:: Exercise details ::
Find the lines in the listing below that have the word "beside" and give their count, nothing else.

:: Material for this task ::

* * * * *

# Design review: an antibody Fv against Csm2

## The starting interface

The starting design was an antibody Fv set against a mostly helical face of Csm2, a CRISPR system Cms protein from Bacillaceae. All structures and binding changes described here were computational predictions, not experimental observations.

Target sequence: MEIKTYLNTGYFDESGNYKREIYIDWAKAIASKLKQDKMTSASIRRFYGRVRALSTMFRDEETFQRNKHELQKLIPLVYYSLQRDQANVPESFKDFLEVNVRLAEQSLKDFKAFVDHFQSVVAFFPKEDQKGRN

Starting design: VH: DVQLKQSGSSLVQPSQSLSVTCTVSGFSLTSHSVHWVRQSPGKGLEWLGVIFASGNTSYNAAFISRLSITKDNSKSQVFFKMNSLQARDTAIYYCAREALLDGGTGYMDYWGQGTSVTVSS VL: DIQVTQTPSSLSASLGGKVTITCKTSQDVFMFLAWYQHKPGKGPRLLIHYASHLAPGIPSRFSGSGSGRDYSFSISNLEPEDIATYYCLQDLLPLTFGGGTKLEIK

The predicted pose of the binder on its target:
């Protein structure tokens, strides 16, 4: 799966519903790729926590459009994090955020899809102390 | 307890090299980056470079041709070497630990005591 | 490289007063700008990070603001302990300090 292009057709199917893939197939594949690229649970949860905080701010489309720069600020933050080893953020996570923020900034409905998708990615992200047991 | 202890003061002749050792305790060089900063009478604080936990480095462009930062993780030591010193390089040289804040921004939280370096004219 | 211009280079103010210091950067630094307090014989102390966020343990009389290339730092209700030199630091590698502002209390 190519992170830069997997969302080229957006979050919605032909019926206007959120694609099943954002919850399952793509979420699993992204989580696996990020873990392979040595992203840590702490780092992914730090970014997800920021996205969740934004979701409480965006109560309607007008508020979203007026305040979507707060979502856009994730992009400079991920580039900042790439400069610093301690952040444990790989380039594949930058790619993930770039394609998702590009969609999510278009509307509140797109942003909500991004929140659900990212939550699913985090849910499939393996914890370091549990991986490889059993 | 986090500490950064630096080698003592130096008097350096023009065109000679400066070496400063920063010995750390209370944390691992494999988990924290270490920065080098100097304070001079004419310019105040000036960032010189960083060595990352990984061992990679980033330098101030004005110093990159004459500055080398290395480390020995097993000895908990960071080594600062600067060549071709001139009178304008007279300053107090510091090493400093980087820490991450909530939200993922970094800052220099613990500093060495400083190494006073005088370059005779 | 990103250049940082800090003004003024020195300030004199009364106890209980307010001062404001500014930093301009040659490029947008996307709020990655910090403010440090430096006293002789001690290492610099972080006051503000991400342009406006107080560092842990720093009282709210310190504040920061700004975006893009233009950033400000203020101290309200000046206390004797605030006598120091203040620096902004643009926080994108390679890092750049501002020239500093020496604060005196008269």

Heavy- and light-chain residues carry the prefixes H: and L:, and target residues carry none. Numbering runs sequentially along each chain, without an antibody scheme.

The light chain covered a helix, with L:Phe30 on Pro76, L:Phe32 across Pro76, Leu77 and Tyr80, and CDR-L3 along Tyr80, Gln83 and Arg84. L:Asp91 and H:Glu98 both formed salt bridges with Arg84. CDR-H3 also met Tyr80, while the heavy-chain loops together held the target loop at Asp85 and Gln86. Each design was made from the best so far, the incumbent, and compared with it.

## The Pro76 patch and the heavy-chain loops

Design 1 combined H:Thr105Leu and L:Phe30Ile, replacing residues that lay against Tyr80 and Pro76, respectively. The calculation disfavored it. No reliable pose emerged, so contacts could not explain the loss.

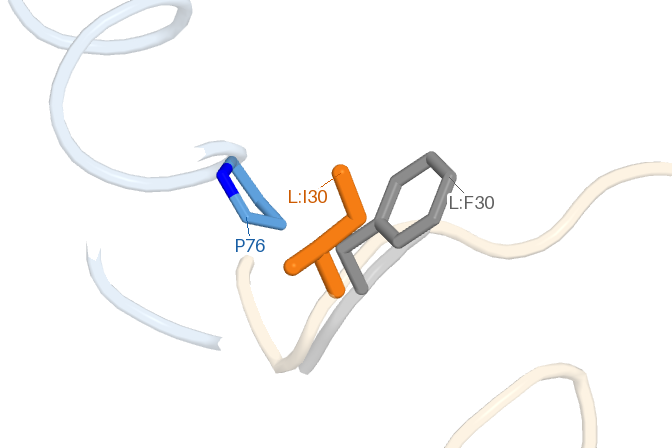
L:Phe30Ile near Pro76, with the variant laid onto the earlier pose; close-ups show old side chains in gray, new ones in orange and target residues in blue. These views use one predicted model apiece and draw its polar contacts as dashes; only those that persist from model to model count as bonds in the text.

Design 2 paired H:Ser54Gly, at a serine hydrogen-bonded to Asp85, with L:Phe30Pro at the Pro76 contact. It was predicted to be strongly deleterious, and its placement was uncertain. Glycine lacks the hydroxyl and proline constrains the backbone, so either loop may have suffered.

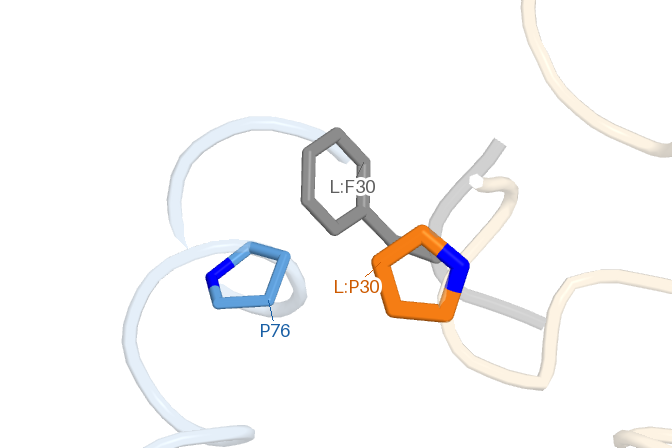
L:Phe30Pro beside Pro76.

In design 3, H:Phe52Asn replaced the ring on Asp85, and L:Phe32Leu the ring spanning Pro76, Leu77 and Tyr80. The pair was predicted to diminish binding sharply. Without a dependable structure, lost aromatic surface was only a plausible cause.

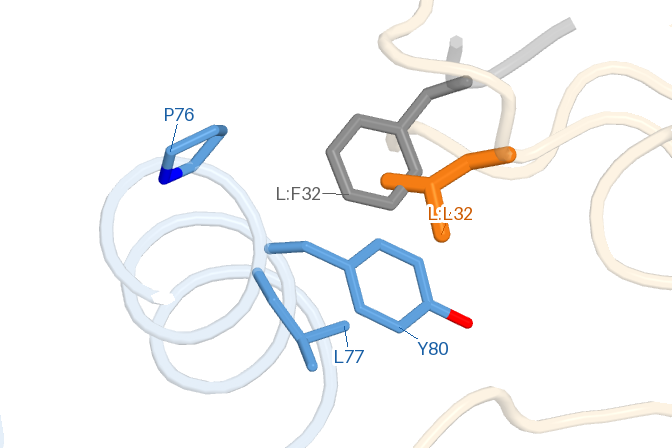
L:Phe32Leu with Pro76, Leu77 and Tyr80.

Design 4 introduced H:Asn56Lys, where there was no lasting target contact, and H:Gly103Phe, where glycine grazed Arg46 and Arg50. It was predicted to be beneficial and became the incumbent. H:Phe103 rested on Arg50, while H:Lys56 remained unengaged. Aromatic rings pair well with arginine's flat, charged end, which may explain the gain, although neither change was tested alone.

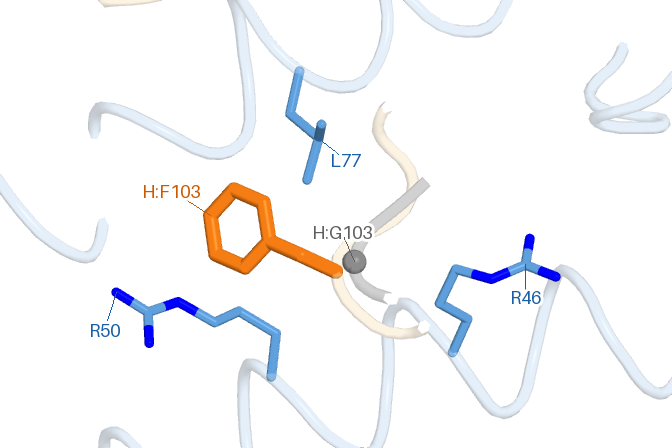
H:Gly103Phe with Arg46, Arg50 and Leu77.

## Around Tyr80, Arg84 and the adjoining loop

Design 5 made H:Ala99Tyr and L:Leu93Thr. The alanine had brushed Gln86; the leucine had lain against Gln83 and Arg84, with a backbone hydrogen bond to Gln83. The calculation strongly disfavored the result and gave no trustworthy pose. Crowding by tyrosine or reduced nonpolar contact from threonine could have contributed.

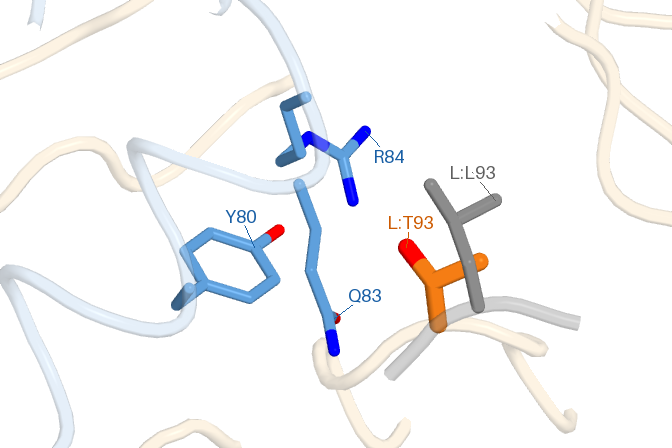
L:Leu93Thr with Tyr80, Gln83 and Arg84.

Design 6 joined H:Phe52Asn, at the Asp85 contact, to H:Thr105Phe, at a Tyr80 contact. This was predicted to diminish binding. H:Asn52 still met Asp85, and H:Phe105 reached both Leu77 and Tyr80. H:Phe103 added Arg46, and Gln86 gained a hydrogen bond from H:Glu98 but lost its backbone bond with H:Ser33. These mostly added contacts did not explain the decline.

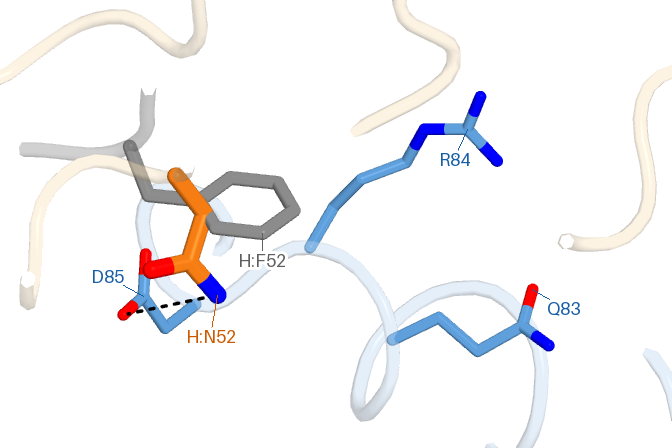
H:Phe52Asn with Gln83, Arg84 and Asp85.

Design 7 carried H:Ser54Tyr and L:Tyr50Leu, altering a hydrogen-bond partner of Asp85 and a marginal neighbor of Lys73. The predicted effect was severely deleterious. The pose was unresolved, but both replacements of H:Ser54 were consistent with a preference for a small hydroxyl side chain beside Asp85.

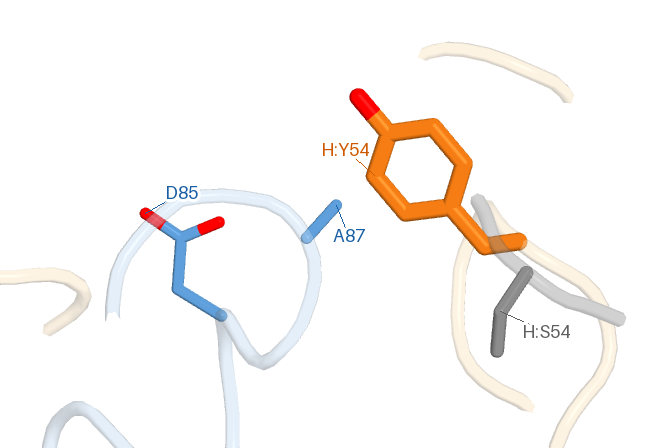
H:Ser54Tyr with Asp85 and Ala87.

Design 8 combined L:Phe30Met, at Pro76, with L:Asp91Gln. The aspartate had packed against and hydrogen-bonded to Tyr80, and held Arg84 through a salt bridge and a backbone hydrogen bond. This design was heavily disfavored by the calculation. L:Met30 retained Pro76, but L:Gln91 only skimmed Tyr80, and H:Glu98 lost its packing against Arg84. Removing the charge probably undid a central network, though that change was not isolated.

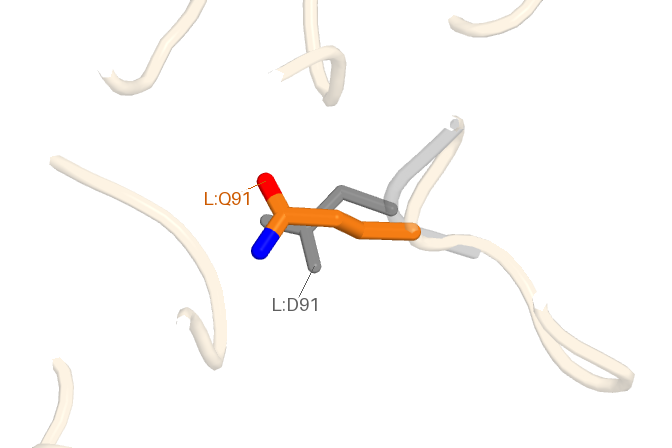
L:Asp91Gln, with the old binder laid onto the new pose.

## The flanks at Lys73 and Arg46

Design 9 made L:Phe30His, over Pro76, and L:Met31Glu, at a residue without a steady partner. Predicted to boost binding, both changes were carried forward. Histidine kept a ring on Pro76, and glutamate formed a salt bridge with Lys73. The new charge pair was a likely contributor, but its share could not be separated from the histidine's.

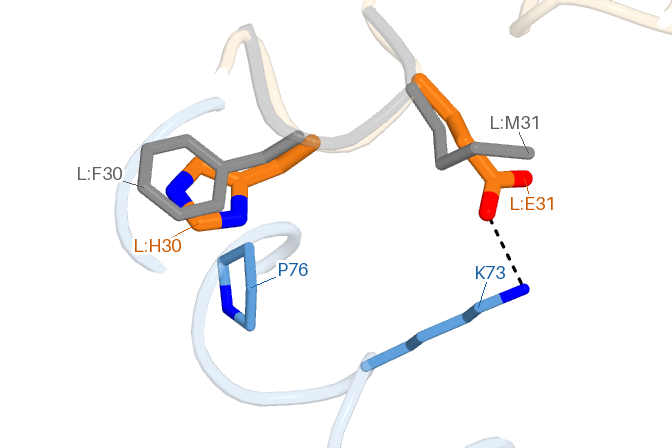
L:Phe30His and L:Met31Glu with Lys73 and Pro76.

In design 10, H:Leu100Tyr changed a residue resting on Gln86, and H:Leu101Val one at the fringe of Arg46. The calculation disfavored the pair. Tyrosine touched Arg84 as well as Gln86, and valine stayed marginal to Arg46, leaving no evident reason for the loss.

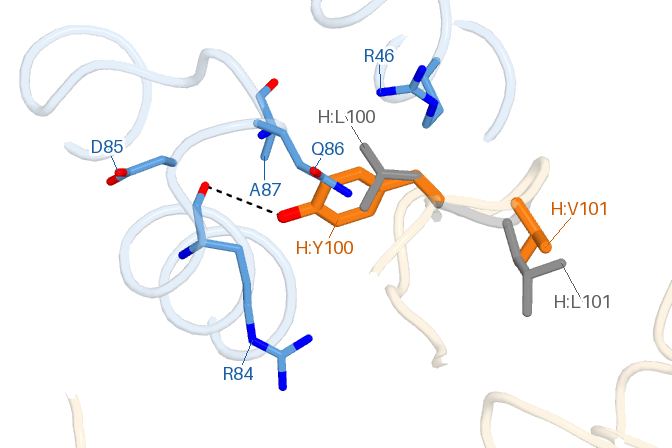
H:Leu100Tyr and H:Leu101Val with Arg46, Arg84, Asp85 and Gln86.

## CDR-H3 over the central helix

* * * * *

:: Completed exercise ::
2